● Records drawn from a dataset:
______

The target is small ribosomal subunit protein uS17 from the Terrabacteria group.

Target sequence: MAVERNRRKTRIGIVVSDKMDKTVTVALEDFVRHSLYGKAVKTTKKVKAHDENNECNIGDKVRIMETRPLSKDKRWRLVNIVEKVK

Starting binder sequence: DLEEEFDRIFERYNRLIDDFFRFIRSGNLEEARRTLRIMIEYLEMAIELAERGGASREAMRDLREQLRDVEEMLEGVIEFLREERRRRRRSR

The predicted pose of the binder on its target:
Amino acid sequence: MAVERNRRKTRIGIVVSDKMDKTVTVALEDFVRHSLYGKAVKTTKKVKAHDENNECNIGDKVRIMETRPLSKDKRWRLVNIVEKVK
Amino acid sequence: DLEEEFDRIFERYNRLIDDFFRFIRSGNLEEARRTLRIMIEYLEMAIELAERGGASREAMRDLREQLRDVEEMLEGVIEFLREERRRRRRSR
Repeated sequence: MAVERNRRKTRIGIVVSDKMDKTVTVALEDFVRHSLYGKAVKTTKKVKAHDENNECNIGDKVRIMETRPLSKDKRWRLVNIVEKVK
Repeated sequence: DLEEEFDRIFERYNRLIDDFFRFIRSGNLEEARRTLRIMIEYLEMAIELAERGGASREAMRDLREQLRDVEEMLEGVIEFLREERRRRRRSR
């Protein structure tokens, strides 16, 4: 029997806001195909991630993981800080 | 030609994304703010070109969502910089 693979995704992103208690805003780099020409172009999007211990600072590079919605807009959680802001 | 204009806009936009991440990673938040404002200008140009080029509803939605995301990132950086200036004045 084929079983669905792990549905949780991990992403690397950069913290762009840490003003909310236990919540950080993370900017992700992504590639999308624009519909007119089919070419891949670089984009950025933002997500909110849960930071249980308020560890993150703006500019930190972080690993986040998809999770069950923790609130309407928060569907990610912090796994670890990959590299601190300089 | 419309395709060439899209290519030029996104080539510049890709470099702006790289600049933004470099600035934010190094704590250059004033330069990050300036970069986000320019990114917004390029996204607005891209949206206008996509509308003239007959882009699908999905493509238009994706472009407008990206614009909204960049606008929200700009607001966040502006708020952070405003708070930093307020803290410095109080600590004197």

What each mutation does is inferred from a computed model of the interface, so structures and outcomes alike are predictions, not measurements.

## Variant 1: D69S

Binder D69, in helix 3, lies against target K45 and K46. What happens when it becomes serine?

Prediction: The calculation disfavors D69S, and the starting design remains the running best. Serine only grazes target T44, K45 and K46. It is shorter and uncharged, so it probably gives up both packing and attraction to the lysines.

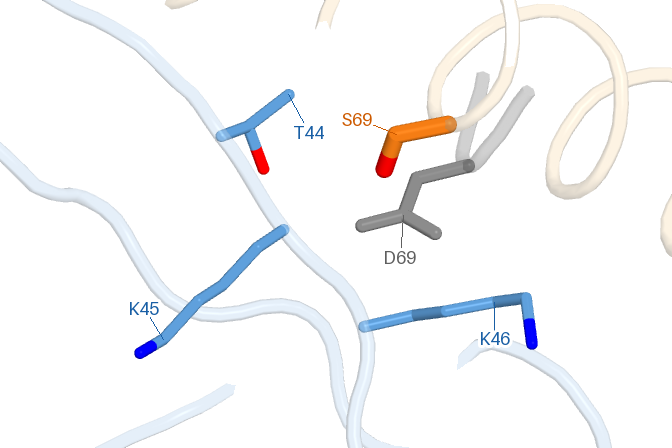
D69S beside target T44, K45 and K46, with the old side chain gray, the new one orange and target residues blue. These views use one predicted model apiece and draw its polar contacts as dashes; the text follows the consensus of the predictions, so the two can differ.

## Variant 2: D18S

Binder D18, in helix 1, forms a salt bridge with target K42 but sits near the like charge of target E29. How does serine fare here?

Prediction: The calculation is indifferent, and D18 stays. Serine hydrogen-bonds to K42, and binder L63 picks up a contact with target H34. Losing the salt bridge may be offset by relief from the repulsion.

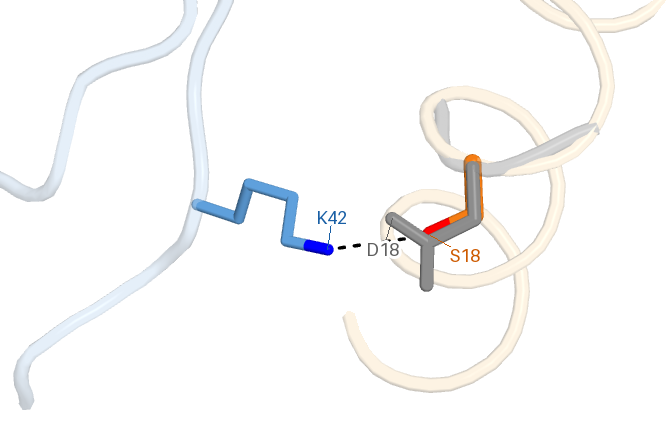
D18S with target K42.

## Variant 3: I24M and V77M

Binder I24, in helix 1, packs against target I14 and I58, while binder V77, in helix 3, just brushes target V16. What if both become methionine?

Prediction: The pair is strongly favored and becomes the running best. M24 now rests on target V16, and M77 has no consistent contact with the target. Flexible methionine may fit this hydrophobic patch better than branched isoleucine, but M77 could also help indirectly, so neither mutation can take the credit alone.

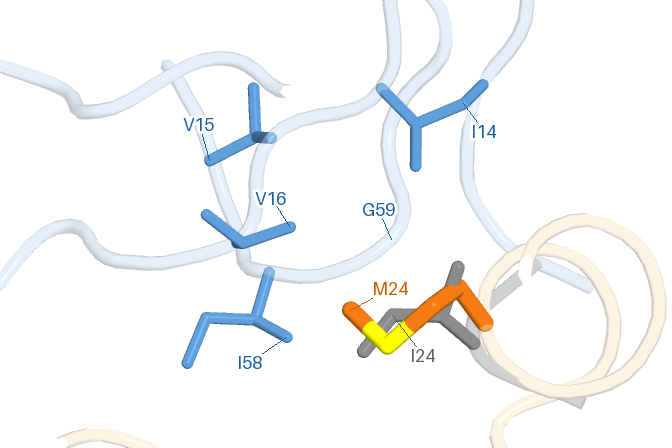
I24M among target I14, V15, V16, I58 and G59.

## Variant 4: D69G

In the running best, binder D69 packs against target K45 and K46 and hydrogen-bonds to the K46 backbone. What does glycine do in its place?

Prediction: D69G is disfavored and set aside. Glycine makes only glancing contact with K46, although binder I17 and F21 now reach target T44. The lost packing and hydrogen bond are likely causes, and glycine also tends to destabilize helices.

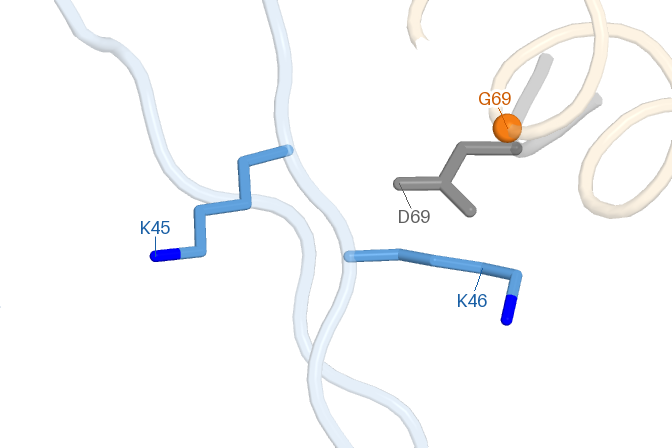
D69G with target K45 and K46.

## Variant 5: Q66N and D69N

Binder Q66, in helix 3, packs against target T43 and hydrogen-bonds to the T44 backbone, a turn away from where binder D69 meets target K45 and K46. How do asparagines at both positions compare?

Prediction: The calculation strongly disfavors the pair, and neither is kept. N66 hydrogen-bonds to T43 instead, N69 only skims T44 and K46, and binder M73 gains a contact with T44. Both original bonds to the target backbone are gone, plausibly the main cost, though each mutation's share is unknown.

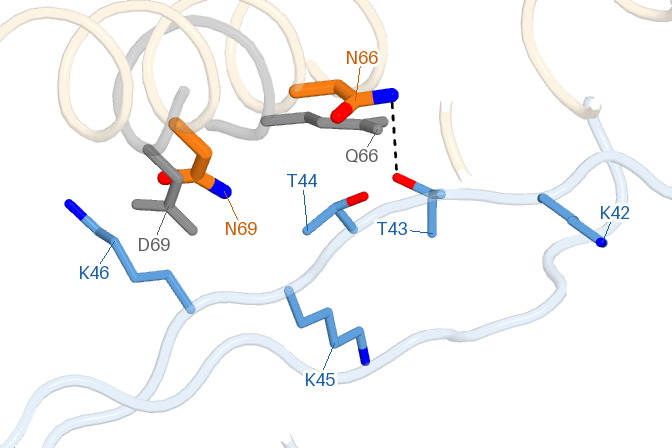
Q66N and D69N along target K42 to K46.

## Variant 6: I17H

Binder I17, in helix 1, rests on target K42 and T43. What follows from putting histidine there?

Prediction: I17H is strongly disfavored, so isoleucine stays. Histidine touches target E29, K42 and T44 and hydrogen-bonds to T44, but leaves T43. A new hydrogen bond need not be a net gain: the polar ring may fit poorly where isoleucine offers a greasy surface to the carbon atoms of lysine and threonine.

______

● What you need to do: Which lines of the data include the string "predicted"? Find them and copy each one.

● Answer to this task:
The predicted pose of the binder on its target:
D69S beside target T44, K45 and K46, with the old side chain gray, the new one orange and target residues blue. These views use one predicted model apiece and draw its polar contacts as dashes; the text follows the consensus of the predictions, so the two can differ.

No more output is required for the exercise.